Your task =>
Of the entries below, restate word for word only the section that runs from the line with "Step 2 combined" to the line with "HC Met55→Glu and", counting both ends.

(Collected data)
.....
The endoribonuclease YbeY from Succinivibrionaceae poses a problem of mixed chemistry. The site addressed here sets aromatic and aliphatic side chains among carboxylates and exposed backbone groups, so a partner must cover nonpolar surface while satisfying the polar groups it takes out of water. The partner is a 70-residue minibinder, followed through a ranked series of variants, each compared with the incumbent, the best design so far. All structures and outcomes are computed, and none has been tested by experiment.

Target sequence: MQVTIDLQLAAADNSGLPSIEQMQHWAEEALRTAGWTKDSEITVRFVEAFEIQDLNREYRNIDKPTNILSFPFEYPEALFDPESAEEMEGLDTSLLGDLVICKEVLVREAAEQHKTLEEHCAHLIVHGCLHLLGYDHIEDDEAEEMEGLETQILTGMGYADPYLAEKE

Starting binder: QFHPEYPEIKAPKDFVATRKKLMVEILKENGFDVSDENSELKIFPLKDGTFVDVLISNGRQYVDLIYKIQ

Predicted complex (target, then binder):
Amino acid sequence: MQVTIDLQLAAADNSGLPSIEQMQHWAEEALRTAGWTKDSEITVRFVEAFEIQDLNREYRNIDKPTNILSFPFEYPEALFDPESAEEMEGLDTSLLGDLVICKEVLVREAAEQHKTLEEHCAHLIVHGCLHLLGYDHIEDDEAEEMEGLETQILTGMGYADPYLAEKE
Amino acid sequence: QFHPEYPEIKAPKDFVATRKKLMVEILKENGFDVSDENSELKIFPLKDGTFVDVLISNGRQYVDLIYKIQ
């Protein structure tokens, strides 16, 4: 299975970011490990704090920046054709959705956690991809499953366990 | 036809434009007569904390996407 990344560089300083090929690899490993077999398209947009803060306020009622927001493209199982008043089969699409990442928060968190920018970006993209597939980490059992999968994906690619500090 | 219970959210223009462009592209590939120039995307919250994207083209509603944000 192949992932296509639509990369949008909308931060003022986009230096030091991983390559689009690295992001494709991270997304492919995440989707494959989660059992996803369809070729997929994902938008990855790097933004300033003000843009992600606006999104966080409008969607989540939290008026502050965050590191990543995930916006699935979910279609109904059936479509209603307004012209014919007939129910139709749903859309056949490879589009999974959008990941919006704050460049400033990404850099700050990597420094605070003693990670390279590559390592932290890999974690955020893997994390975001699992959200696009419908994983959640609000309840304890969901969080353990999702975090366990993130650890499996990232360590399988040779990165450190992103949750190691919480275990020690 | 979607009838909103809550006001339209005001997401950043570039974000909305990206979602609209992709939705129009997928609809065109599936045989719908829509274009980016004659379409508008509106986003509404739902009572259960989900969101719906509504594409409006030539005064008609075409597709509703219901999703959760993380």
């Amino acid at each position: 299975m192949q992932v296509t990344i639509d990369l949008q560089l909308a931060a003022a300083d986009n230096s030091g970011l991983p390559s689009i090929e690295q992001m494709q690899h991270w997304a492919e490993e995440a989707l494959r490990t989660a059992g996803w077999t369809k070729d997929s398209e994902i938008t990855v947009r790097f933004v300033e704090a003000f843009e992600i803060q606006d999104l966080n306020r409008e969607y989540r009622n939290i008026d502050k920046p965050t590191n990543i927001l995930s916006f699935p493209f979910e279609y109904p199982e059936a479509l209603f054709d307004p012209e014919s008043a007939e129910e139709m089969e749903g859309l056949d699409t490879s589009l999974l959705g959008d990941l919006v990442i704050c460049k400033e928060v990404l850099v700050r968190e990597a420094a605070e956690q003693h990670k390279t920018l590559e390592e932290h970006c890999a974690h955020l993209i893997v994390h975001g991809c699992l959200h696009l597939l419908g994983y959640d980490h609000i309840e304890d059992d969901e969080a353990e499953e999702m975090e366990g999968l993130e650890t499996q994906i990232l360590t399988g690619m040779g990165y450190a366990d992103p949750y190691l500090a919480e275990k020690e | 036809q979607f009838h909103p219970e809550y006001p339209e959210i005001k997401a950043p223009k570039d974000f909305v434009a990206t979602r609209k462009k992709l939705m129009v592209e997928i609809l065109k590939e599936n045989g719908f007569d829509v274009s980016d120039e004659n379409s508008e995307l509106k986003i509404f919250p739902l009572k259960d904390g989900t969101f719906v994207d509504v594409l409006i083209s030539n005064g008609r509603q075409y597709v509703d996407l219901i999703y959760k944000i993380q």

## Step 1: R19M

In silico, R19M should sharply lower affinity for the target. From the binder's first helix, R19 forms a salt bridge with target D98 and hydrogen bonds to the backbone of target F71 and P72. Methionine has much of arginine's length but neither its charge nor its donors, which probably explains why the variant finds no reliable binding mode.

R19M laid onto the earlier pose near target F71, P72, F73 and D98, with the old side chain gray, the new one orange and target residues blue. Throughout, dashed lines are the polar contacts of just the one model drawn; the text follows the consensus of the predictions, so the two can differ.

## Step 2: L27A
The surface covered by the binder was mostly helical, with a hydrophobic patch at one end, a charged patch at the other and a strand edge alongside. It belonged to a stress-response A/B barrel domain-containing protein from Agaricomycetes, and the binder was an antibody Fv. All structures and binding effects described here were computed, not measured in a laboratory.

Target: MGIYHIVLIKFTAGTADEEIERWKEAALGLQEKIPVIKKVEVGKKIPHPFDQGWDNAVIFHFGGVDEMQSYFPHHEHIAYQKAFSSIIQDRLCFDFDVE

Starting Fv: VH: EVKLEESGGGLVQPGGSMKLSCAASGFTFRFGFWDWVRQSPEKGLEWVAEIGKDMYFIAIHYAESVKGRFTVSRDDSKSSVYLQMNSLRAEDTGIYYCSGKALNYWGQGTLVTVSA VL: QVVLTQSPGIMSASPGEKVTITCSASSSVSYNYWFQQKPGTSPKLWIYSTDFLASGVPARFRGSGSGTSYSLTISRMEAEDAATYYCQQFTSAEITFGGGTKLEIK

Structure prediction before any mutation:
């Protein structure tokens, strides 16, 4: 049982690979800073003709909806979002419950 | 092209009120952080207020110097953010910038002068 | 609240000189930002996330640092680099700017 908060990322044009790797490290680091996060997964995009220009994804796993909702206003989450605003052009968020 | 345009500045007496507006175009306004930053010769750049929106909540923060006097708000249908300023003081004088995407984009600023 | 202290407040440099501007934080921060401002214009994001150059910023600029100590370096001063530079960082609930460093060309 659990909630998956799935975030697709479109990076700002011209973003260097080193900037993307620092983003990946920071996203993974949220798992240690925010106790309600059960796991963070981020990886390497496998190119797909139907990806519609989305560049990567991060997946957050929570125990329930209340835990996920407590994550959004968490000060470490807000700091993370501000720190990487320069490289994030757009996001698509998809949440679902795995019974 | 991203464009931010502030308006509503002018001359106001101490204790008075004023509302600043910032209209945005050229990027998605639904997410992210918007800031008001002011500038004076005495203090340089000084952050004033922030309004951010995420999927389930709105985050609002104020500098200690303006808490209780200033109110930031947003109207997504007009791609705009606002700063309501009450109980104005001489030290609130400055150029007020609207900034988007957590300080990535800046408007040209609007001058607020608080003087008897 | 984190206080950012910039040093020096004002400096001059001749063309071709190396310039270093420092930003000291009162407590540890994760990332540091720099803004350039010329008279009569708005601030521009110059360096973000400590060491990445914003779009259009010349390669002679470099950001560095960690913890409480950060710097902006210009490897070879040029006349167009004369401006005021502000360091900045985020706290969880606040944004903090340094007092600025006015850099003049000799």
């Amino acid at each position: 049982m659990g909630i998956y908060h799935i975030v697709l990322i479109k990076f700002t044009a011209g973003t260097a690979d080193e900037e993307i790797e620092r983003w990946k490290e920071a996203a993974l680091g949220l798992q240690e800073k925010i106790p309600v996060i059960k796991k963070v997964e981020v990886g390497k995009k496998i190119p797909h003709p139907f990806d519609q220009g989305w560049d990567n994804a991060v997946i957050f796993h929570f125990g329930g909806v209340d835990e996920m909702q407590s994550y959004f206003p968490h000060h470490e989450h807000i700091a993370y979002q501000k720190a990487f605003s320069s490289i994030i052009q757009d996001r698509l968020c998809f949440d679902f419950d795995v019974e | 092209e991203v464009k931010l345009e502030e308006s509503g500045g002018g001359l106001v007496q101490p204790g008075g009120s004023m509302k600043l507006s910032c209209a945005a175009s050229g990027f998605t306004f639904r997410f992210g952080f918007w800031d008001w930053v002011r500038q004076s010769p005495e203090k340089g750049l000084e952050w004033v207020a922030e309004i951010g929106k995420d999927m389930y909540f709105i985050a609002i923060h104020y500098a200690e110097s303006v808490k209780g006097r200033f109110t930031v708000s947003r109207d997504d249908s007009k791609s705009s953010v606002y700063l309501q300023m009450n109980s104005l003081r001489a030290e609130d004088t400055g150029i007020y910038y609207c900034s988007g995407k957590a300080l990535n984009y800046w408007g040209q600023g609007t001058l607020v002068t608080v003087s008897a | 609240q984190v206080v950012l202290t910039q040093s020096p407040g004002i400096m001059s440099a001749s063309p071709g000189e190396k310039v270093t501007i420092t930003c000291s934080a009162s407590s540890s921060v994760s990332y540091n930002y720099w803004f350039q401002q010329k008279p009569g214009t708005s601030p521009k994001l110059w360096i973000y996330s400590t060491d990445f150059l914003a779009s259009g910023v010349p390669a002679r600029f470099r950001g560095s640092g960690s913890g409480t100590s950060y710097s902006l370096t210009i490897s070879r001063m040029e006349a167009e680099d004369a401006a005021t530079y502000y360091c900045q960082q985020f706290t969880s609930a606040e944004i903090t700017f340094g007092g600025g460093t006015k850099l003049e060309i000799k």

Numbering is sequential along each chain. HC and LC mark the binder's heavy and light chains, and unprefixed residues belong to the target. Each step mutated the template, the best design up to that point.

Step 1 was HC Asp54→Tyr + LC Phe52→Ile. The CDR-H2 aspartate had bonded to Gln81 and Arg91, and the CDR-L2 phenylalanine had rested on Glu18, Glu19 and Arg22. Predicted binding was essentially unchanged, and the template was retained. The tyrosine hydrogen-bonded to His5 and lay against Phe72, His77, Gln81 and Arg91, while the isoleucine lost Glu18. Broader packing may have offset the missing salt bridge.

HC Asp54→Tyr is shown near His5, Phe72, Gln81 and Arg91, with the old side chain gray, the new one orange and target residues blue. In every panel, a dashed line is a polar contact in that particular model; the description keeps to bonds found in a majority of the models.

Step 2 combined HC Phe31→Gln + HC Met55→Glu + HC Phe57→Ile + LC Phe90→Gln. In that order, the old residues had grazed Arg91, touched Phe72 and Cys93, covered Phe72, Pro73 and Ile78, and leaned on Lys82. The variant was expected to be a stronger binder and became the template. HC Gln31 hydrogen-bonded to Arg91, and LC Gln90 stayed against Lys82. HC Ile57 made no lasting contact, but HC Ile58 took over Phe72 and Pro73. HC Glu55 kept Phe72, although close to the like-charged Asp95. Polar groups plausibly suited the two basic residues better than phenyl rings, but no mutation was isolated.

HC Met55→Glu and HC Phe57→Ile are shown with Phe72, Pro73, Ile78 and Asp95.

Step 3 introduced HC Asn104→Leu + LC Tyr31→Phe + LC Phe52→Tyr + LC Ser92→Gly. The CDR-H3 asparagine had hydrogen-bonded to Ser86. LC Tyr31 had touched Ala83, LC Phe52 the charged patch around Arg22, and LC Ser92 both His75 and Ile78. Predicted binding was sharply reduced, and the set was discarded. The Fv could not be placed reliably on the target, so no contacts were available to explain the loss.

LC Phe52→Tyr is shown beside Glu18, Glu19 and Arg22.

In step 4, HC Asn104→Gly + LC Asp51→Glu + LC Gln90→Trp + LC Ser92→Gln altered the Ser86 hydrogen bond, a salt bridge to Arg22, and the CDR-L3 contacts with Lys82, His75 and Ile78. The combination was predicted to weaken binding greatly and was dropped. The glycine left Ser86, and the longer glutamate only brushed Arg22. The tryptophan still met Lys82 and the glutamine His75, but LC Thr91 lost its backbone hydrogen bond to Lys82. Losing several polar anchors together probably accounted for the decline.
.....
Written answer =>
Step 2 combined HC Phe31→Gln + HC Met55→Glu + HC Phe57→Ile + LC Phe90→Gln. In that order, the old residues had grazed Arg91, touched Phe72 and Cys93, covered Phe72, Pro73 and Ile78, and leaned on Lys82. The variant was expected to be a stronger binder and became the template. HC Gln31 hydrogen-bonded to Arg91, and LC Gln90 stayed against Lys82. HC Ile57 made no lasting contact, but HC Ile58 took over Phe72 and Pro73. HC Glu55 kept Phe72, although close to the like-charged Asp95. Polar groups plausibly suited the two basic residues better than phenyl rings, but no mutation was isolated.

HC Met55→Glu and HC Phe57→Ile are shown with Phe72, Pro73, Ile78 and Asp95.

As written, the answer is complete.